To our knowledge, this will be the first systematic review and meta-analysis addressing the role of localisation with 18F-FDG-PET for patients with all types of drug resistant focal epilepsy who have undergone resective epilepsy surgery. The proposed systematic review and meta-analysis will update and build on previous meta-analyses, which focused on temporal or frontal epilepsies.10 14 15 Wang et al published their meta-analysis in 2016, however, the most recent publication that was included in their meta-analysis of localisation with 18F-FDG-PET to predict outcomes in epilepsy surgery was from 2012.15 Therefore, we believe that undertaking this systematic review and meta-analysis is important and justified, as we expect there will be a considerable number of eligible studies published over the last 10 years.

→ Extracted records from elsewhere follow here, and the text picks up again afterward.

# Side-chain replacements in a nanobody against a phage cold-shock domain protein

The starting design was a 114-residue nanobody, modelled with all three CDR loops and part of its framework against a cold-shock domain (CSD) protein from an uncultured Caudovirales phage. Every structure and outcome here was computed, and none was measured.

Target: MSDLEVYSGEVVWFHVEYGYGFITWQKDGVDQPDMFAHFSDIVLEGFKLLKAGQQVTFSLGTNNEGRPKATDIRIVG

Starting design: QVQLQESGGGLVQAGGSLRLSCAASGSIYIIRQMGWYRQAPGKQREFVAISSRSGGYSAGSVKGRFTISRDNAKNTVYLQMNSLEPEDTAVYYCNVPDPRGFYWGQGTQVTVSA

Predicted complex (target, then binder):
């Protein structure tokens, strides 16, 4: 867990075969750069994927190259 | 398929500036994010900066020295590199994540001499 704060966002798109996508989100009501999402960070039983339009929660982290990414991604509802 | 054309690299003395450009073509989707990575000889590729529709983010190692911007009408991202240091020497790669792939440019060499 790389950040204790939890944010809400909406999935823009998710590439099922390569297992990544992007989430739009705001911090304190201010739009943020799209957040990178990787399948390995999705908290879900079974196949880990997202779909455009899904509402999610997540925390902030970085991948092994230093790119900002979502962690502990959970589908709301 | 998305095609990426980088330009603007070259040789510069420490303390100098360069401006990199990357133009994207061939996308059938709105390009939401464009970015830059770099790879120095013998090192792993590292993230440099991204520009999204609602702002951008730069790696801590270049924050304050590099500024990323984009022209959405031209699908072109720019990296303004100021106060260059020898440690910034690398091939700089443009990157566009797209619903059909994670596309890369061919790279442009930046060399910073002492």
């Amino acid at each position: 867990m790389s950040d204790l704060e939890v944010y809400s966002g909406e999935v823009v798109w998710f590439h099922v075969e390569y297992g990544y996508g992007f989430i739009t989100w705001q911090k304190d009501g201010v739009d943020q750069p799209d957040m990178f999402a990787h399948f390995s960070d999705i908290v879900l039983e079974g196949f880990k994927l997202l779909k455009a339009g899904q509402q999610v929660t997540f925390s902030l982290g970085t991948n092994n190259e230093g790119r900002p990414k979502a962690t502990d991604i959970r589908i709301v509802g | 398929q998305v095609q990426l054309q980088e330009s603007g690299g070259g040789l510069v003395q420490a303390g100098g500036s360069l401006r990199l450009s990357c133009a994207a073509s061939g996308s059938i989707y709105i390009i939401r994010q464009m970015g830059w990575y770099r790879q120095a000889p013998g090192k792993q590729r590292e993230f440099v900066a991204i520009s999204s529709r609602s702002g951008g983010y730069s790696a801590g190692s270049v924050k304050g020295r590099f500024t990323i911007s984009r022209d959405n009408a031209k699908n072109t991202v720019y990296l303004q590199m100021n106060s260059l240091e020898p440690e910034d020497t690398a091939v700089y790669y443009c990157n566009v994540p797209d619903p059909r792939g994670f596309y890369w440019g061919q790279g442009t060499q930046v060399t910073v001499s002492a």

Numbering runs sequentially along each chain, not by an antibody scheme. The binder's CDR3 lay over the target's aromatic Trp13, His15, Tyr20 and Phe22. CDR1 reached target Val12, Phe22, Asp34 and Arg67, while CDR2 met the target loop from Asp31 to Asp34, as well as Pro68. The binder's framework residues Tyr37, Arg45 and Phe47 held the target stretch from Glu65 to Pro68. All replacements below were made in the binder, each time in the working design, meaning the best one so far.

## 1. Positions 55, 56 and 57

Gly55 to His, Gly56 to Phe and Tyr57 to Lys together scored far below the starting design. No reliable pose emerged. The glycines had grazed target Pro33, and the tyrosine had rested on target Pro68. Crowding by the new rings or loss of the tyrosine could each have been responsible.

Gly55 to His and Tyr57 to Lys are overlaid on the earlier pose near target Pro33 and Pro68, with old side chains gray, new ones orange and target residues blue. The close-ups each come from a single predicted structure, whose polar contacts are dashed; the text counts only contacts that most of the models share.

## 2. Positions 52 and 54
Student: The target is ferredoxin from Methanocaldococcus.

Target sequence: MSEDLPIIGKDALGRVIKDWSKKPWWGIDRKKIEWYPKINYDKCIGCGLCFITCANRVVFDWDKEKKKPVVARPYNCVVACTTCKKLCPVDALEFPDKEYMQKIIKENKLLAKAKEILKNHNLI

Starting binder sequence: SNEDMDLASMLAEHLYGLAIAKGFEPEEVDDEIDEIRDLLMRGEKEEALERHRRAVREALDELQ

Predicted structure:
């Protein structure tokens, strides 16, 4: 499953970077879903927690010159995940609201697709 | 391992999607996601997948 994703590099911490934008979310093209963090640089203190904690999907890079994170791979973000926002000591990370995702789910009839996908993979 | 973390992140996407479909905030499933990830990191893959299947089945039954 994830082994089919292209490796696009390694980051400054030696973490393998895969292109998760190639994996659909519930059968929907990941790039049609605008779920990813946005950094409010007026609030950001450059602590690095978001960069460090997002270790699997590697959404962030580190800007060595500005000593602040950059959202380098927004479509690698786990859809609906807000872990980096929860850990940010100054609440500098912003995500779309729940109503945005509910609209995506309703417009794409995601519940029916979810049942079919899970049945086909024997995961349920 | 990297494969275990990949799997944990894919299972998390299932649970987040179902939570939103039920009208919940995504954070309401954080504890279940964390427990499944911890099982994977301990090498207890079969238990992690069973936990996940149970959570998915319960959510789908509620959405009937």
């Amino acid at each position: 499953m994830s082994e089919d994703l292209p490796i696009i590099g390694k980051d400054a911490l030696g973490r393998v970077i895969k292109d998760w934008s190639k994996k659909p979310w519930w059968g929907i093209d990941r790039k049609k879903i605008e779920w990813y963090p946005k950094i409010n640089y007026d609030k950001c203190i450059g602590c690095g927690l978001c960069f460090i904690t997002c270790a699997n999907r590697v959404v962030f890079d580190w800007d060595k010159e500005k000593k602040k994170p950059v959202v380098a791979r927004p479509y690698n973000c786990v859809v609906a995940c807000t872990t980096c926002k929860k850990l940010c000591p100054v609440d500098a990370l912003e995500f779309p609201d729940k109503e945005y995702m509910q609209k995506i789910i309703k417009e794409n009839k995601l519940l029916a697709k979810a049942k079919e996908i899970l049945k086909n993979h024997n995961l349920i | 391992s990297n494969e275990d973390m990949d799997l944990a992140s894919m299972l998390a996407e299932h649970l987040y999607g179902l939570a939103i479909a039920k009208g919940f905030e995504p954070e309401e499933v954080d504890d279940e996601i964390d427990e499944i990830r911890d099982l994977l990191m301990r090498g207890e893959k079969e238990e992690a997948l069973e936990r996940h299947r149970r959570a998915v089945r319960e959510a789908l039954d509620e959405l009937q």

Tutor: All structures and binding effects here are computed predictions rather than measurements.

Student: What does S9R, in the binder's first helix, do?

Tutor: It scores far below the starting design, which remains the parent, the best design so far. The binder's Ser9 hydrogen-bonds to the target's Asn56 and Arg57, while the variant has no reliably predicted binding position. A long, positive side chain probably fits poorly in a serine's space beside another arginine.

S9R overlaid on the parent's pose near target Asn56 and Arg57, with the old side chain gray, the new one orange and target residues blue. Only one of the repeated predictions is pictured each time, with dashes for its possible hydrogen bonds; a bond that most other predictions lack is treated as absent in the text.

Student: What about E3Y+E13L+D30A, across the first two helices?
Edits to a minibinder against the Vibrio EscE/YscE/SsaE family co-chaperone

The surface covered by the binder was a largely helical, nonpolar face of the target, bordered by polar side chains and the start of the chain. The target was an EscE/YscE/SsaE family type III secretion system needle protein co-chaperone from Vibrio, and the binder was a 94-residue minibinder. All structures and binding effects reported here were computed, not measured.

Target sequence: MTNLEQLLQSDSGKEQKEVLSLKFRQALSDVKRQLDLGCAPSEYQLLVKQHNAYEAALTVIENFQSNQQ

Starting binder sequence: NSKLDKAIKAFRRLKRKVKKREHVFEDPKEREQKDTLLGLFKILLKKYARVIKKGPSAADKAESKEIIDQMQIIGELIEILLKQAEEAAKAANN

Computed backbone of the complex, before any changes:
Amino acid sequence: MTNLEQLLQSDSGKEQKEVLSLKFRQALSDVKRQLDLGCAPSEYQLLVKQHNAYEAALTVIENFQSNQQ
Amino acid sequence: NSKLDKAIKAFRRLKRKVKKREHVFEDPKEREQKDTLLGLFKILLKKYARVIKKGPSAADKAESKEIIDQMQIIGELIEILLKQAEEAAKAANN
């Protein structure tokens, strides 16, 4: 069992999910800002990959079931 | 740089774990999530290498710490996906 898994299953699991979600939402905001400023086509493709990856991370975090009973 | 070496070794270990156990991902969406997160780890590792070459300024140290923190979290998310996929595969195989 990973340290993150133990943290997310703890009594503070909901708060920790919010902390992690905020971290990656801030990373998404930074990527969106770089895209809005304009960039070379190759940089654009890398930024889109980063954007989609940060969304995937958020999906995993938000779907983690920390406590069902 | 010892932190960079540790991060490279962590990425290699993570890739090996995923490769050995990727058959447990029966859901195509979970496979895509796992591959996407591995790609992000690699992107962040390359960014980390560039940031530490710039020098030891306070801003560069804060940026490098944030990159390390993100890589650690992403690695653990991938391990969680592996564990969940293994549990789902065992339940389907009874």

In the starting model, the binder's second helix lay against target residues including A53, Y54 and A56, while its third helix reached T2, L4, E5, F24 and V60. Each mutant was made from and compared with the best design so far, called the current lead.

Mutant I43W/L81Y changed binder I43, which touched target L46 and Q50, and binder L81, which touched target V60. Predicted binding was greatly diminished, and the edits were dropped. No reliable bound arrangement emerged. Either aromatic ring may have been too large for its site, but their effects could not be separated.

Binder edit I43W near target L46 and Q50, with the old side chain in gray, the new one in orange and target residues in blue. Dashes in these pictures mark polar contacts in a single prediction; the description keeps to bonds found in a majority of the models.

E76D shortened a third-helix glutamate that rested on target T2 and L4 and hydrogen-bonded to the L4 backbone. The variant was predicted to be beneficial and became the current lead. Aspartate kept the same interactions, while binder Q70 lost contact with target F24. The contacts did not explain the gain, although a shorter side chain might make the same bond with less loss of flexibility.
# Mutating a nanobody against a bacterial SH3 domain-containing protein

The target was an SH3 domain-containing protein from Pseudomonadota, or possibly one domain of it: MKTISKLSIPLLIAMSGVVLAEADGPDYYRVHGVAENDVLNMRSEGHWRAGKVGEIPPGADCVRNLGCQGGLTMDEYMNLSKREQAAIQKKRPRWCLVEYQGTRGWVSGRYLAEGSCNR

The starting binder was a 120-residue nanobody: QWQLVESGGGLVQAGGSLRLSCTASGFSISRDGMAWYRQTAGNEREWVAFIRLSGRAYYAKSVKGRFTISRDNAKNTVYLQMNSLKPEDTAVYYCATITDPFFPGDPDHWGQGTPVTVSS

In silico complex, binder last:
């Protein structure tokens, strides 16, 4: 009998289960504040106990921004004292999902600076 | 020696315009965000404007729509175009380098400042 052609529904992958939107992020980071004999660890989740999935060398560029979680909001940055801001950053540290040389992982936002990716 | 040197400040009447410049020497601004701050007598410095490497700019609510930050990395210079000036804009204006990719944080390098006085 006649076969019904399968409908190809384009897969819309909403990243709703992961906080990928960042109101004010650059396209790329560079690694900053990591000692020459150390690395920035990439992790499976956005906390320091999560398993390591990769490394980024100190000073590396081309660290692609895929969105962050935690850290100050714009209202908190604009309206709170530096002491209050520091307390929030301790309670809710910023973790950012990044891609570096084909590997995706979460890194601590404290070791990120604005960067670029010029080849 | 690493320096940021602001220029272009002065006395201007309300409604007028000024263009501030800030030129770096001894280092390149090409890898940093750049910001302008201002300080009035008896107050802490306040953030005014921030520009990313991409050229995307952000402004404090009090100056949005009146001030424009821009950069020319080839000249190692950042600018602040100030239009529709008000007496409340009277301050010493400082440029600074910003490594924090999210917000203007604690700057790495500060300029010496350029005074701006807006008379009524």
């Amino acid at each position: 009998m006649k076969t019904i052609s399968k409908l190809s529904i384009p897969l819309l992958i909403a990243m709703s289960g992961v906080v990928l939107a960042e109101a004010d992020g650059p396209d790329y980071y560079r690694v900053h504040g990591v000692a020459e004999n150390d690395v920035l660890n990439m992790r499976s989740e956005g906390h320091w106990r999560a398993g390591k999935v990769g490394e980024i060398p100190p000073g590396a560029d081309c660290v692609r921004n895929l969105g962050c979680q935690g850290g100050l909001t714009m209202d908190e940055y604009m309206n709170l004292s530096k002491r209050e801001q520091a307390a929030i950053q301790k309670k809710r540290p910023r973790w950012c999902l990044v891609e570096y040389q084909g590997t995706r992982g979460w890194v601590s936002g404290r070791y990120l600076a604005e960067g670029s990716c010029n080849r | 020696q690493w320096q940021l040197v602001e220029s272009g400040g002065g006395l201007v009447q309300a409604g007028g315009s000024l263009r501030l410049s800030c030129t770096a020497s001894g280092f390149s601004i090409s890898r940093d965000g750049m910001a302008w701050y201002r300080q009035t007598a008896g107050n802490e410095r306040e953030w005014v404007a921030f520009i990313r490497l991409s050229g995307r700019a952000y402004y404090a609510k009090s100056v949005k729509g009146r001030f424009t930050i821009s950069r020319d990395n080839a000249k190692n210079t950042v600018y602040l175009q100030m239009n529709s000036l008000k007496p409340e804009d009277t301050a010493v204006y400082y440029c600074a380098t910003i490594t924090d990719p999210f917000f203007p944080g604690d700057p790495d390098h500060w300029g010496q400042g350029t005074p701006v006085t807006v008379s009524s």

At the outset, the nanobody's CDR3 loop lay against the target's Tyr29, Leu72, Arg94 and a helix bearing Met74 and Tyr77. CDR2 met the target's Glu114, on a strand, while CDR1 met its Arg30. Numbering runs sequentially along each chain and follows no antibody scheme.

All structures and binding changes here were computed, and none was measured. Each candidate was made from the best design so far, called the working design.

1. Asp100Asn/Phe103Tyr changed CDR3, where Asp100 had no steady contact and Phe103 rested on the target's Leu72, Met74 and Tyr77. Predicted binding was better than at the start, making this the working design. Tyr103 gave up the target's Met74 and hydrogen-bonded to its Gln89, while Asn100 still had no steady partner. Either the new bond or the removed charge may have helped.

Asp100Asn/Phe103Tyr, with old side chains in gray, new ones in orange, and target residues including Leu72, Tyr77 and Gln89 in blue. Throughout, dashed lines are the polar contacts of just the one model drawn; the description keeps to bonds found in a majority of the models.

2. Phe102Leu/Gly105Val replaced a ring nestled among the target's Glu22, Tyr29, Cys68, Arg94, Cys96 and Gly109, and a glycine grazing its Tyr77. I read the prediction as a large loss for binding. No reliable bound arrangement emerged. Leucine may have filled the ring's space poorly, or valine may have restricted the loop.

There are several potential limitations to our proposed study. First, we have adopted a broad definition of 18F-FDG-PET localisation in this study, which considers both the final decision regarding surgical site and concordance with one or more other presurgical diagnostic investigations. While this reflects routine decision-making regarding 18F-FDG-PET, this may be a source of heterogeneity. Second, we have elected to include publications with both randomised and non-randomised study designs, which may lead to the inclusion of low-quality studies. Furthermore, we expect that the majority, if not all, of the included studies will have a non-randomised design, due to the nature of the study question, which are inherently at higher risk of bias than randomised studies. We hope to mitigate this potential risk with a robust assessment of bias as described in our methodology. A third potential limitation is that we are only choosing to include English-language publications, and this may mean that relevant data is missed. Finally, while we hope to have a large enough sample size for our primary meta-analysis, it is possible that our proposed subgroup analyses will be limited by small sample sizes.